IOC Highlights (selected)
Domains / URLs
mediareleaseupdates[.]com
https[:]//mediareleaseupdates[.]com/AdobePlugins.html
https[:]//mediareleaseupdates[.]com/style3.js
https[:]//mediareleaseupdates[.]com/AdobePlugins.exe
https[:]//mediareleaseupdates[.]com/20250509.bmp
Example hashes (SHA-256)
AdobePlugins.exe 65c42a7e...027ec124
20250509.bmp (MSI) 32998665...f3349916
cnmpaui.dll e787f64a...b1e4011
TLS Certificate
CN=mediareleaseupdates[.]com; issued by Let’s Encrypt
Comparison with Other Write-ups
| Source | What it adds |
|---|---|
| Google GTIG | Full intrusion chain, IOCs, YARA signatures, infection flow diagrams. |
| SecurityWeek (PlugX takedown) | Law-enforcement remediation context: C2 access and self-delete at scale. |
Operation Self-Delete: When Law Enforcement Flips the Script
In January 2025, U.S. and French authorities (with Sekoia.io) neutralized a Mustang Panda PlugX variant by obtaining court-approved access to a C2 server and pushing the malware’s built-in self-delete command to more than 4,200 infected U.S. systems.

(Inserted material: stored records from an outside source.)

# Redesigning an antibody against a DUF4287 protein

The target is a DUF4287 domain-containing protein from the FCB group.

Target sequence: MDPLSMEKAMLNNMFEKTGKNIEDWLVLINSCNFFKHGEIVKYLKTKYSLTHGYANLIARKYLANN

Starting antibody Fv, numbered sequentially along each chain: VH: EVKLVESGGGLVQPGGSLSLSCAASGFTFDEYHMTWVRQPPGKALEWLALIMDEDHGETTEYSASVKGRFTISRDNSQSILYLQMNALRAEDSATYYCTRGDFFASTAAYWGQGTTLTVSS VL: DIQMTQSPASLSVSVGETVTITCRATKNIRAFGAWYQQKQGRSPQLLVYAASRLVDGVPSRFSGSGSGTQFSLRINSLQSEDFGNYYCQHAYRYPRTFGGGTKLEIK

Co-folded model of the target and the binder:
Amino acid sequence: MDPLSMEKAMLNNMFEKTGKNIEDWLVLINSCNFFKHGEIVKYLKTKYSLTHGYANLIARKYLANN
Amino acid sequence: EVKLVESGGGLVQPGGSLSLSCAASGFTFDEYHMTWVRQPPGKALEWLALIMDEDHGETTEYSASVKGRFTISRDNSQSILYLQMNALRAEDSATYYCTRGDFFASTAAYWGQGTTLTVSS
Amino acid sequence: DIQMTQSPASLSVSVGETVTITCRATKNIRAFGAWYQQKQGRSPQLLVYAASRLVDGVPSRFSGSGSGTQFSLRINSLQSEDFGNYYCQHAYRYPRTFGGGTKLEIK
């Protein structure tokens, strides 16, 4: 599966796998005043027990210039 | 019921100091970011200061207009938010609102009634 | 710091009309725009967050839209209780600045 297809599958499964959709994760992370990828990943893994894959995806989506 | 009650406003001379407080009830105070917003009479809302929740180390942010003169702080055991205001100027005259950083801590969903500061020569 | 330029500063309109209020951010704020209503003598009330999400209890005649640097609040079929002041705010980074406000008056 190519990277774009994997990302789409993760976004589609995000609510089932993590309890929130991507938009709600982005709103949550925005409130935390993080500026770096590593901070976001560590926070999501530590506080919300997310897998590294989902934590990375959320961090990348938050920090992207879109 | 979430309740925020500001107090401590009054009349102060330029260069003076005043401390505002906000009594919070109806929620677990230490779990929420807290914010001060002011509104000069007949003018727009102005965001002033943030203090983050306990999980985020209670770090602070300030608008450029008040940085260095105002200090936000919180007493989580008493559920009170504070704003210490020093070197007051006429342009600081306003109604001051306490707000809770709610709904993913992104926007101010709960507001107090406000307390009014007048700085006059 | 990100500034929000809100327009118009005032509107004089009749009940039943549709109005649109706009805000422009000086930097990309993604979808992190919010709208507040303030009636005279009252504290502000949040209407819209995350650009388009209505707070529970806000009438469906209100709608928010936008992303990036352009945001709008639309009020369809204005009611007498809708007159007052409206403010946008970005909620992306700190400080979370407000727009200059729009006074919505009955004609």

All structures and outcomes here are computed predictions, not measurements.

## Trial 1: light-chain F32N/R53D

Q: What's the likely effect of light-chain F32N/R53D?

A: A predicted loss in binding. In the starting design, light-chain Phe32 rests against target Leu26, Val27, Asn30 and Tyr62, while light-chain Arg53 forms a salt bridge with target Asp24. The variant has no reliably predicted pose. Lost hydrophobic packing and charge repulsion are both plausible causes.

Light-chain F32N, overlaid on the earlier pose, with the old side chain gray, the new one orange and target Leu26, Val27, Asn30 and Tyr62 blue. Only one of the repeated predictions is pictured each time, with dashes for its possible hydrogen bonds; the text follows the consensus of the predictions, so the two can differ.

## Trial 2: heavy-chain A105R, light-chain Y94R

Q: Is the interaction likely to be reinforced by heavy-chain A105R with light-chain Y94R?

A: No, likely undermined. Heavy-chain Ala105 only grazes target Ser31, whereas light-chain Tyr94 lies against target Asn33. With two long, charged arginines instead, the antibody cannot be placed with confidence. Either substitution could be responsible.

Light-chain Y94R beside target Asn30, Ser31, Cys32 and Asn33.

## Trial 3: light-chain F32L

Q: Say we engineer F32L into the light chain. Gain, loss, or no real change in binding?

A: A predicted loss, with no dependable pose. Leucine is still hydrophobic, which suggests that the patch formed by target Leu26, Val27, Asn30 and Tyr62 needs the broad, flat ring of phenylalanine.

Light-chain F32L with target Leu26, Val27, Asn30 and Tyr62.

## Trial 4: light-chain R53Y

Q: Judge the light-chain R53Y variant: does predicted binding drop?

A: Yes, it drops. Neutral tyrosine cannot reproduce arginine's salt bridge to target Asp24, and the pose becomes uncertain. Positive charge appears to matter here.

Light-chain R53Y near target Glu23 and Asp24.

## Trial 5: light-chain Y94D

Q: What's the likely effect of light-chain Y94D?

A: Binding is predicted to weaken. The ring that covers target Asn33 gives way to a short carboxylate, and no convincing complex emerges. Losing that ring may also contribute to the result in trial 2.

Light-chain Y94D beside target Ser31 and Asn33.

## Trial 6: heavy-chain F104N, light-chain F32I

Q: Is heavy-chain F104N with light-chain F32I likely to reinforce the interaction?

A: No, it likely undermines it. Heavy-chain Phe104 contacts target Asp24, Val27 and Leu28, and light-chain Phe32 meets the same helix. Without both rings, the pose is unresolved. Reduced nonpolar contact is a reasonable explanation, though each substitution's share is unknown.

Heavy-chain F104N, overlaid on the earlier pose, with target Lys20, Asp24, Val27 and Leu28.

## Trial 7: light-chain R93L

The routine removed files, killed processes, and cleaned persistence keys, demonstrating how defender access to adversary infrastructure can enable direct remediation at scale.
- C2 intel is power: If you own the C2, you can dictate the malware’s behaviour (including self-removal).
- Know the code: “Self-delete” features can be strategically leveraged in takedowns.
- Lawful authority: Multi-month warrants enabled a phased, measured cleanup with ISP notifications.
Defender Takeaways
- Watch captive-portal flows: Unusual redirects from
gstatic.comshould trigger alerts. - Don’t trust the seal: Validate signed binaries beyond “is signed?”
- Hunt for sideload paths: Canon IJ Printer & similar vendor executables are frequent sideload targets.
- Memory-first detection: Telemetry to surface reflective loads and API-hash obfuscation.
- Plan for disruption: Track C2; where lawful, coordinate response to compel implants to remove themselves.
Conclusion
UNC6384’s “deception in depth” shows the continued maturation of PRC-nexus espionage tradecraft: infrastructure hijacks, trust subversion via code signing, and memory-resident payloads. Yet the PlugX self-delete operation underlines that defenders aren’t just reacting—given the right intelligence and authorities, they can co-opt adversary capabilities for large-scale remediation. In the immortal words of Ron Burgundy: “Stay classy, UNC6384.”